Tuesday 12 February 2013

Renée of France

The Bible is transparent about the failings of God's people but some Christian biographies suggest that a state of sinless perfection occurs on earth. Not so this biography of Renée of France by Simonetta Carr, published by EP books.

Renée is a lesser known Reformation character and a deeply flawed one. Renée was born a French princess but married off to a lesser Italian potentate for political reasons. Renée had Protestant beliefs which were not shared by her husband but there was also marital discord on account of Renée's spending habits and the rather French character of her court.

This fascinating biography leads us through Renée's life, in Italy, where she was visited by famous French reformers including Clement Marot, the poet, and John Calvin as well as by thinkers whose understanding was less than reformed. Poor Renée vacillated between standing firm for the Reformation and compromise. Did it matter whether she attended mass and the Lord's supper? Would she be causing offence to others if she stopped going to mass? Should she keep reformed thinkers at her court or dismiss them?

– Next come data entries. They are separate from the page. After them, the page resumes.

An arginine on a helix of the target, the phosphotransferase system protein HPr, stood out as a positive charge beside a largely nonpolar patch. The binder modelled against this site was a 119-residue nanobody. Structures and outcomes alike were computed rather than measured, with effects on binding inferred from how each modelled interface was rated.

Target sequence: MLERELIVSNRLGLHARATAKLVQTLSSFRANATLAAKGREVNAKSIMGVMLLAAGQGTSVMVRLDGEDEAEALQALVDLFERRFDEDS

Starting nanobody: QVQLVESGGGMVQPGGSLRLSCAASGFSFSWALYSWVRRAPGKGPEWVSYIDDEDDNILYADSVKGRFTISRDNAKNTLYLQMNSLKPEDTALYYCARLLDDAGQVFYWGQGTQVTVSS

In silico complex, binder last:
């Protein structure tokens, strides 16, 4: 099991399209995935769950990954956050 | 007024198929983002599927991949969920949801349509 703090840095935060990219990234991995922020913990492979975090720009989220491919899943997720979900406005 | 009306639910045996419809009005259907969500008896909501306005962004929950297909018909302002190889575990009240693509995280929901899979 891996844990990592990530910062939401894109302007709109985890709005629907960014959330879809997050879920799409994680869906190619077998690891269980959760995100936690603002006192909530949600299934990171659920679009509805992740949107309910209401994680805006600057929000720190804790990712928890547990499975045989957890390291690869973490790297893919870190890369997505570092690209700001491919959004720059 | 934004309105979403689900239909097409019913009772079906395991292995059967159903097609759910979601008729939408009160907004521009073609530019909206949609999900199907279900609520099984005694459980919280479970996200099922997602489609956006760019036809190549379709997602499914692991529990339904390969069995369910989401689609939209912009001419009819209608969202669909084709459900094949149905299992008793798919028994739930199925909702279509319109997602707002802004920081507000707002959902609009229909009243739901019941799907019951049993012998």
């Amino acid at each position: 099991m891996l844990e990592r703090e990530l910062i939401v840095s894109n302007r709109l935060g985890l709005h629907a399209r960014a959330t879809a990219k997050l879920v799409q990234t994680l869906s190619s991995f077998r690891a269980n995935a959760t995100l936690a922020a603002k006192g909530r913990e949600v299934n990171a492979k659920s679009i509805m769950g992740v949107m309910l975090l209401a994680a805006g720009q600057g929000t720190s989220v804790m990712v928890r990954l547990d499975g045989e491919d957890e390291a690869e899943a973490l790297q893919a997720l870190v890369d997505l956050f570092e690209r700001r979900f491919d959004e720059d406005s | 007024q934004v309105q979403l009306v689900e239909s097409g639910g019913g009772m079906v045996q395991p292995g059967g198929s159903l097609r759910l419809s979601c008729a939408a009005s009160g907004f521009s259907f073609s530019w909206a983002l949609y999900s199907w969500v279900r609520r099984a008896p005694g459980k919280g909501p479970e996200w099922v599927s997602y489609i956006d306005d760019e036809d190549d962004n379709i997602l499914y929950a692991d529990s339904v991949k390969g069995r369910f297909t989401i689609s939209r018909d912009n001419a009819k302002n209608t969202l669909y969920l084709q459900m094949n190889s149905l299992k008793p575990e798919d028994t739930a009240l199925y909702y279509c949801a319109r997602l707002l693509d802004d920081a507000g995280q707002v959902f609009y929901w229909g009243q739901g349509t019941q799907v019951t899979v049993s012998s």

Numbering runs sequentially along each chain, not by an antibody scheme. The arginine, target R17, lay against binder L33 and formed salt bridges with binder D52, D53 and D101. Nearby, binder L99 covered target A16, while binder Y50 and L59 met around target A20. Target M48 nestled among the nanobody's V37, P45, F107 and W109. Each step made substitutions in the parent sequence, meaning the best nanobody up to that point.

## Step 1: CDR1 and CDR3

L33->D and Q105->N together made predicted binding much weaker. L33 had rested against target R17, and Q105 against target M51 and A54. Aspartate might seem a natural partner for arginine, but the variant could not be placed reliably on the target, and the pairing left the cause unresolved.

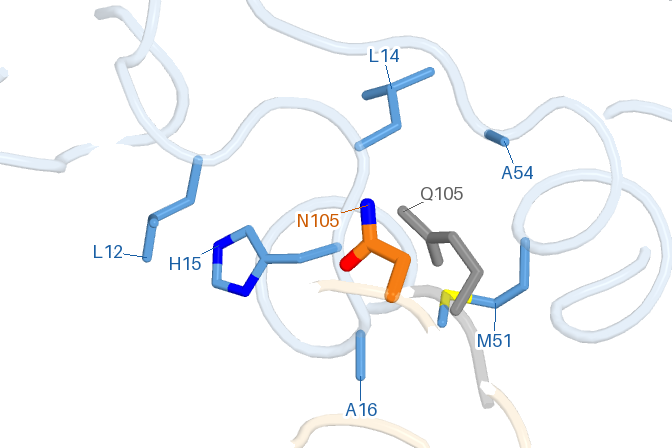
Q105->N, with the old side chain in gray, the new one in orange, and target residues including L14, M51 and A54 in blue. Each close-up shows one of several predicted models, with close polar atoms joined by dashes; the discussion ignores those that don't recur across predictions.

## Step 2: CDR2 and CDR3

Renée's husband, the Duke of Este, died suddenly and Renée made the decision, against John Calvin's advice to return to her estates in France. She narrowly escaped with her life in the St Bartholomew's Day massacre and her estates became a haven for Protestants. Yet, Renée had a problem: her son in law was the Duke of Guise who was a major force for the Roman Catholic side in the Wars of Religion, in France.

One of the fascinating features of Renée's life is her almost thirty year correspondence with Calvin whose letters are pastoral and encouraging. He urges Renée to have sound teachers in her court; deals with whether the way we worship God is important and urges her to submit to the church and support it.

There is so much to learn from this frail saint in these days. It is easy to criticise but how many of us would be ready to stand firm under pressure to conform which might mean loss of property or even life? Renée suffered from having preachers who compromised for convenience sake. She made mistakes but sought forgiveness. Her weakness meant that she was viewed with suspicion by many Protestants and yet, the King of France refused to allow her a Roman Catholic funeral because of her Protestant views.

Definitely, a book to read and muse over.

I was provided with an e-copy of this book for the purposes of the review. The opinions are entirely my own.


  1. Thank you for this thoughtful review!

    1. Thank you-I enjoyed this thought provoking book!

  2. Sarah,

    Thanks for contributing to the Bitesize Biographies - Renee of France blog tour.